My idea seemed simple enough - I wanted to make an app that functioned like an online workout tracker. In theory, I would be able to create and save Users, that would have secure log ins. These Users would be refered to within the app as Athletes, with this being a gym and all. The next model would be Skills, which would store the name of different exerises that you can do as part of a workout, with a name and a description. And the glue that makes this an actual app worth making, would be the third model, Workouts. Workouts would be made of a number of different skills, and Athletes would be about to track which workouts they had completed, and through the stored workouts, which skills they had worked on.

With this idea in mind, and confidence in heart, I jumped in. Only things didn’t go as smoothly as I had imagined, and I ran into some (no, a LOT) obstacles along the way. Here are a fewr take home points that I learned along the way:

Things get tricky with Devise when you’re trying to call your User model something other than User.

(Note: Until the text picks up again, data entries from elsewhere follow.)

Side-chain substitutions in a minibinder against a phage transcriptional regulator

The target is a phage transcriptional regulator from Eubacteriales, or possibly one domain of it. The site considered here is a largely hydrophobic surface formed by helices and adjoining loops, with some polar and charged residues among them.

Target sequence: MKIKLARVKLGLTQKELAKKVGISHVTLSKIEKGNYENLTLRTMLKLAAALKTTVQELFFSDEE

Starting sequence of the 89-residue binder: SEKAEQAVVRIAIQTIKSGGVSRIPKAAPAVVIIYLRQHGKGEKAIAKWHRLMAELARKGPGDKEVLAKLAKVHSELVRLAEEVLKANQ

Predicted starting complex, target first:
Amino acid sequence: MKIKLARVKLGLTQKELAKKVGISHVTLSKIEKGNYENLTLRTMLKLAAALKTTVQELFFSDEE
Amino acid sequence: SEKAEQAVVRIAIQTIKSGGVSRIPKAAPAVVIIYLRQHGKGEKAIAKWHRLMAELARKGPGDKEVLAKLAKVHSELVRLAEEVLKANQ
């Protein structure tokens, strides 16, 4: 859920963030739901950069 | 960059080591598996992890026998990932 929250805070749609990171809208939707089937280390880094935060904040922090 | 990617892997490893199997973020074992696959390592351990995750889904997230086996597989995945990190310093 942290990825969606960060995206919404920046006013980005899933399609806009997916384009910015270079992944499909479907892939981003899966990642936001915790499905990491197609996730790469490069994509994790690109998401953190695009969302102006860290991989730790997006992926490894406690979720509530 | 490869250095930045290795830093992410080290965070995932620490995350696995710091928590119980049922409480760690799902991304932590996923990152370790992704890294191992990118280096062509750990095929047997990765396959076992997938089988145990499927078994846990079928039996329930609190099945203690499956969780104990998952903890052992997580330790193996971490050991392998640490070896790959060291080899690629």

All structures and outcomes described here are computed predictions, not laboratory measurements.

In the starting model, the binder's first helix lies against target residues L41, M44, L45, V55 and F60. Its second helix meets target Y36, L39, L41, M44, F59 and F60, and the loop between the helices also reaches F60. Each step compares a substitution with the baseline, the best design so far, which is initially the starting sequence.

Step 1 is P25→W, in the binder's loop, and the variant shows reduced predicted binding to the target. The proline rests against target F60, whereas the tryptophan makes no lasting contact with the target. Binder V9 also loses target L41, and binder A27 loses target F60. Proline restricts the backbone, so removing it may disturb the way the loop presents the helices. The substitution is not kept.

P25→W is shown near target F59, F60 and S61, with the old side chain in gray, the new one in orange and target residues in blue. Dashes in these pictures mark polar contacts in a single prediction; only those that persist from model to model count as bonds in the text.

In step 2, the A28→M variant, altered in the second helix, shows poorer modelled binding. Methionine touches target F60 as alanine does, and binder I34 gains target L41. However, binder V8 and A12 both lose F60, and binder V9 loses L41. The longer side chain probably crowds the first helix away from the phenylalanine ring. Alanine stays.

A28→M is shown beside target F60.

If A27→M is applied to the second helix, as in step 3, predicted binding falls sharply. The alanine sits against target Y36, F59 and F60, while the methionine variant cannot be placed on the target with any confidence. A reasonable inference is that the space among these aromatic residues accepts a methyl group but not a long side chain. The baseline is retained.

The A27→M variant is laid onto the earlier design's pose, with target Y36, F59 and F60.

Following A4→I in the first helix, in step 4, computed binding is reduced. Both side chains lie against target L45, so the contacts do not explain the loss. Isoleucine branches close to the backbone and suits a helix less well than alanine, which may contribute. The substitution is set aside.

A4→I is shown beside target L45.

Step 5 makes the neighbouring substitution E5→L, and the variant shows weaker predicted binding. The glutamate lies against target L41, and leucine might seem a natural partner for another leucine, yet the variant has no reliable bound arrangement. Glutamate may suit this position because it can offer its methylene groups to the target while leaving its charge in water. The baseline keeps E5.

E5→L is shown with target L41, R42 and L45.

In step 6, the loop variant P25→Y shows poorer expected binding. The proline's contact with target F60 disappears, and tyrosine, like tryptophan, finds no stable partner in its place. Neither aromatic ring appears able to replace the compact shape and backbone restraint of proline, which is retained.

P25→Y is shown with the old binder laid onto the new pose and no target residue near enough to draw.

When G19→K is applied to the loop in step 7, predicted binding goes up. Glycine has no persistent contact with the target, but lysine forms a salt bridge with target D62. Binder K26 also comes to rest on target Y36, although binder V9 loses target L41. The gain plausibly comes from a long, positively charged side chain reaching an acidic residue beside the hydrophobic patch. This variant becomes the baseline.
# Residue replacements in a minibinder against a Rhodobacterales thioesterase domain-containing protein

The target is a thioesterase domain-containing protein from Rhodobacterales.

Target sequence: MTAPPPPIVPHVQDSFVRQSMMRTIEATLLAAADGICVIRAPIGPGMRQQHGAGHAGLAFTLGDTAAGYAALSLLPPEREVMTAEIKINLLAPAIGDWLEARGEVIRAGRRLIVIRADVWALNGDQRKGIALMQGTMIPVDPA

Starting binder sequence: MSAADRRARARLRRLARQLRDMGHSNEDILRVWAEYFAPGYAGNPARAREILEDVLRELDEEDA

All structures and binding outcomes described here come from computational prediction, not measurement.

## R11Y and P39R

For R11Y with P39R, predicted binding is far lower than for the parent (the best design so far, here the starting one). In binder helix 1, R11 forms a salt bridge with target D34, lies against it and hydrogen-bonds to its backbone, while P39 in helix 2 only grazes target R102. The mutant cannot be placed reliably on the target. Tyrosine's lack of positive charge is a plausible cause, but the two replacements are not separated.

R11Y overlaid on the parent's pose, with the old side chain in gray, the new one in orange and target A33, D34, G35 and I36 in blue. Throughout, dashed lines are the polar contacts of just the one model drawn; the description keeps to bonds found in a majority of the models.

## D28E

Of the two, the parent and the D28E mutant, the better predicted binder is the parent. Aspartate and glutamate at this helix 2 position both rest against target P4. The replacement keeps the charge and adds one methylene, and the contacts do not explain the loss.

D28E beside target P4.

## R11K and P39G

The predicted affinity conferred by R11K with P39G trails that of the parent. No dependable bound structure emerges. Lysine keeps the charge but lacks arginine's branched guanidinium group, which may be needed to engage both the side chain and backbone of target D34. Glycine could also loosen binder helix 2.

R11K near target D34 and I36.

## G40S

Although I had never used it before (all our other projects and labs have been done with the Rails standard SQLite3), I started my project with PostgreSQL and good intentions, as I had heard that it is simpler to publish through Heroku this way. It was simple enough to get an initial framwork set up, with my models named how I initially imagined they would be….until I tried to run the Devise gem to set up all my user authentication aspects. Without a model called User, but with the same function of User, I thought I would be able to tell the gem in my set up steps to just override its default and set up all the log in, etc. functionallity on my Athlete model. Turns out I was wrong. I’m sure that it IS possible, but what I found was that it was more way confusing than I was prepared for. I ended up deleting my first app attempt all together and starting over from scratch, just to find that PostgreSQL still persisted my faulty tables, so I ended up changing my app name slightly in order to really start over from scratch. My takeaway here, was to simply stick with the User model until I understand Devise a bit better.

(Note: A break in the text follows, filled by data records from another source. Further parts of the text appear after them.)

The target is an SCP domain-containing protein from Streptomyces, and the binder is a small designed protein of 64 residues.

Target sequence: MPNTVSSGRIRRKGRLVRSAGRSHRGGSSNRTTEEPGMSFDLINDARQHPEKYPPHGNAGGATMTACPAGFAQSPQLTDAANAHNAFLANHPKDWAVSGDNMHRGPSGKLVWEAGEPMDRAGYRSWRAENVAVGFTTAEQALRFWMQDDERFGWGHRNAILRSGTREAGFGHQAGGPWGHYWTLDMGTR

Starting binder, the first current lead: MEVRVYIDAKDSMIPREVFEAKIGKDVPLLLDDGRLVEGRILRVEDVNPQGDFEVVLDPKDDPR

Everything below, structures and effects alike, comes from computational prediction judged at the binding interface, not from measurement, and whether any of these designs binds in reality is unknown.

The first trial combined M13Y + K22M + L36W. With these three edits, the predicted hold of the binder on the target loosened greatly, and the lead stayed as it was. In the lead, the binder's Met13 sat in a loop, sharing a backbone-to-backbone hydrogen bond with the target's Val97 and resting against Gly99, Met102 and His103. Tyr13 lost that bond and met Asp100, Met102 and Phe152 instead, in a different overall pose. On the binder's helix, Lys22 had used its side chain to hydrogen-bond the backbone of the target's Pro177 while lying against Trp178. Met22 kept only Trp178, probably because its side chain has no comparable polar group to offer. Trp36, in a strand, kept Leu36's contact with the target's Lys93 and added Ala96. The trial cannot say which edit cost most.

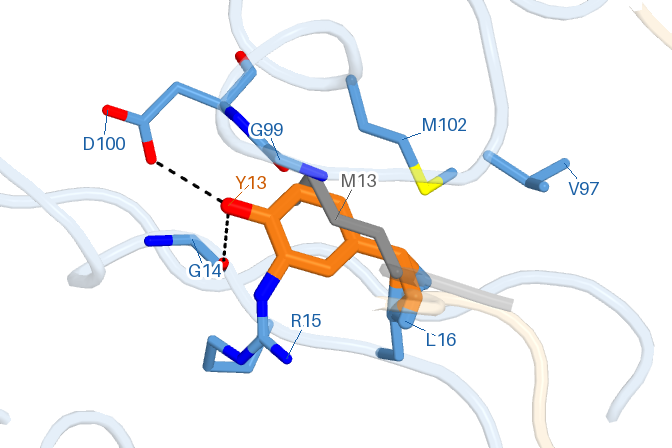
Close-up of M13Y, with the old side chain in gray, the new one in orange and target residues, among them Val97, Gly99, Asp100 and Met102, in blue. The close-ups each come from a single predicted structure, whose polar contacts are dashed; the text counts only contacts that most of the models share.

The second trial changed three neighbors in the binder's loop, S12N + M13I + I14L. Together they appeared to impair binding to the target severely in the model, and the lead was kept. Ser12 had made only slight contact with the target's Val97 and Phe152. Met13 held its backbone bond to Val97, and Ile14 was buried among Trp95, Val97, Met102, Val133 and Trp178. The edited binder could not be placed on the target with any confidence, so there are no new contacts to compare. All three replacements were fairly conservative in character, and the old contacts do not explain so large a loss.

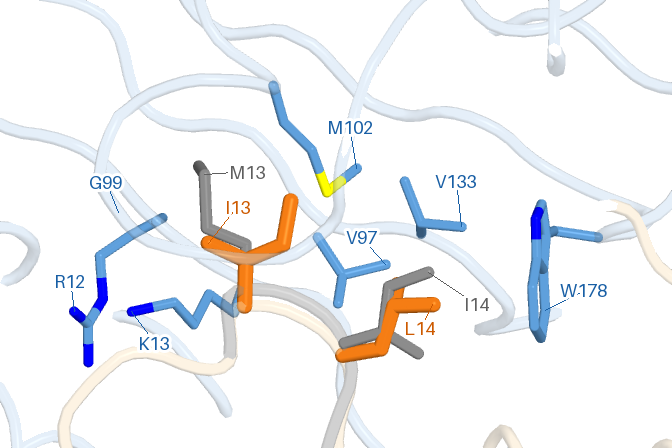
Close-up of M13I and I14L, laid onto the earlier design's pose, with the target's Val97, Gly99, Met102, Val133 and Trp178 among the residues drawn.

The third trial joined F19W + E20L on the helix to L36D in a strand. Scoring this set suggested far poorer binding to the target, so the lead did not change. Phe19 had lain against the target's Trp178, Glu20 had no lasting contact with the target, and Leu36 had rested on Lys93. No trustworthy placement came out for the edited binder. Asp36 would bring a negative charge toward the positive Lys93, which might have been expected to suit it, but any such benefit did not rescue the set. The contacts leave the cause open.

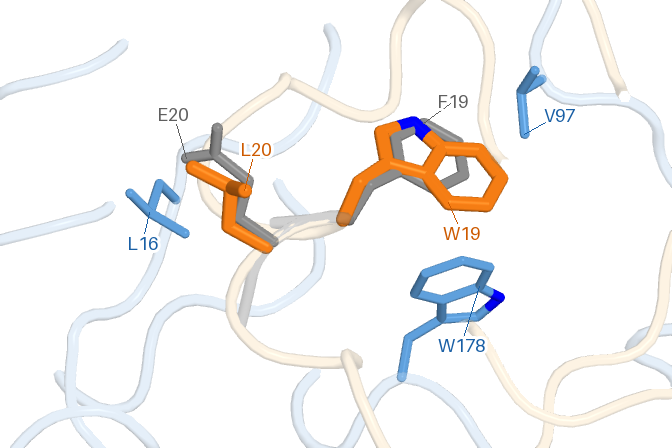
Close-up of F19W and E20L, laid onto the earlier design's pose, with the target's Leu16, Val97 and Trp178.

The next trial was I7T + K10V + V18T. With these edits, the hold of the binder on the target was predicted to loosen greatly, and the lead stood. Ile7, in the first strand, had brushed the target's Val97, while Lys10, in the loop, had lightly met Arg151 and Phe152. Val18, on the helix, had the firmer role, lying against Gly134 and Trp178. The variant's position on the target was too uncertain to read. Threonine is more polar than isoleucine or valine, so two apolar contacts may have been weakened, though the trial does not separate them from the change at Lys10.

Forms Forms Forms (and routing)

A significant bulk of the curriculum that we’ve been working on throughout the Rails section of our bootcamp has been focused on forms and routing. Somehow, when it came to creating an app from the ground up, I realized that I was SERIOUSLY lacking in my understanding of how these things work and how/where to apply them. With the first form_for that I put into my app, it became apparent that I had very very little idea what I was doing. I didn’t know the syntax by heart, and needed to google every. single. step. of the process. And even then, I was getting stuck and needed to ask for guidance from classmates who could actually verbally walk me through things. Slowly - and I mean SLOWLY - I started to get the hang of it. At some point it started to click what text_field’s and collection_select’s and check_box’s were capable of doing. I started to understand how to set the URLs, and where data entered was being stored. Maybe most importantly, I started to be able to know where to look for the information that was passed from my forms, and how to pass that along to wherever else I needed to collect and use that data. By the end of the project, I finally felt like I could write a form that was actually useable for my app to have the functionality that I had envissioned!

AND MOST IMPORTANTLY…

Ask for, recieve and GIVE help!!

By far and away the biggest takaway that I got from completly building this (very simple and likely quite brutish) app, was that the most valuable asset available to me, is the other programmers around me. Between my cohort instructor, classmates, and stackoverflow.com, I was able to stop beating my head against the wall trying to re-invent the wheel. Every single problem I ran into in my own product developement process, someone else has already been there. Its easy to have a stubborness that makes you want to figure things out on your own. Its even easy to talk yourself into believing that if you can just power through and solve all your problems on your own, then you’ll have a better grasp of the material in the long run. I found that this (for me at least) is simply not true. The more I brainstormed with other programmers, the more often that someone was willing to share with me their take on how THEY would approach a problem, the more diverse ways that were presented to reach a solution to the same problem, and the more roadblocks I looked at that other people had encountered when they had worked on similar problems - the more my mind was able to actual start wrapping around the complex and dynamic ways that Ruby on Rails can be used to create. Once that began to sink in, I was able to begin offering my own suggested solutions to other peoples project problems. And as they say, teaching is the greatest way to achieve mastery of a subject.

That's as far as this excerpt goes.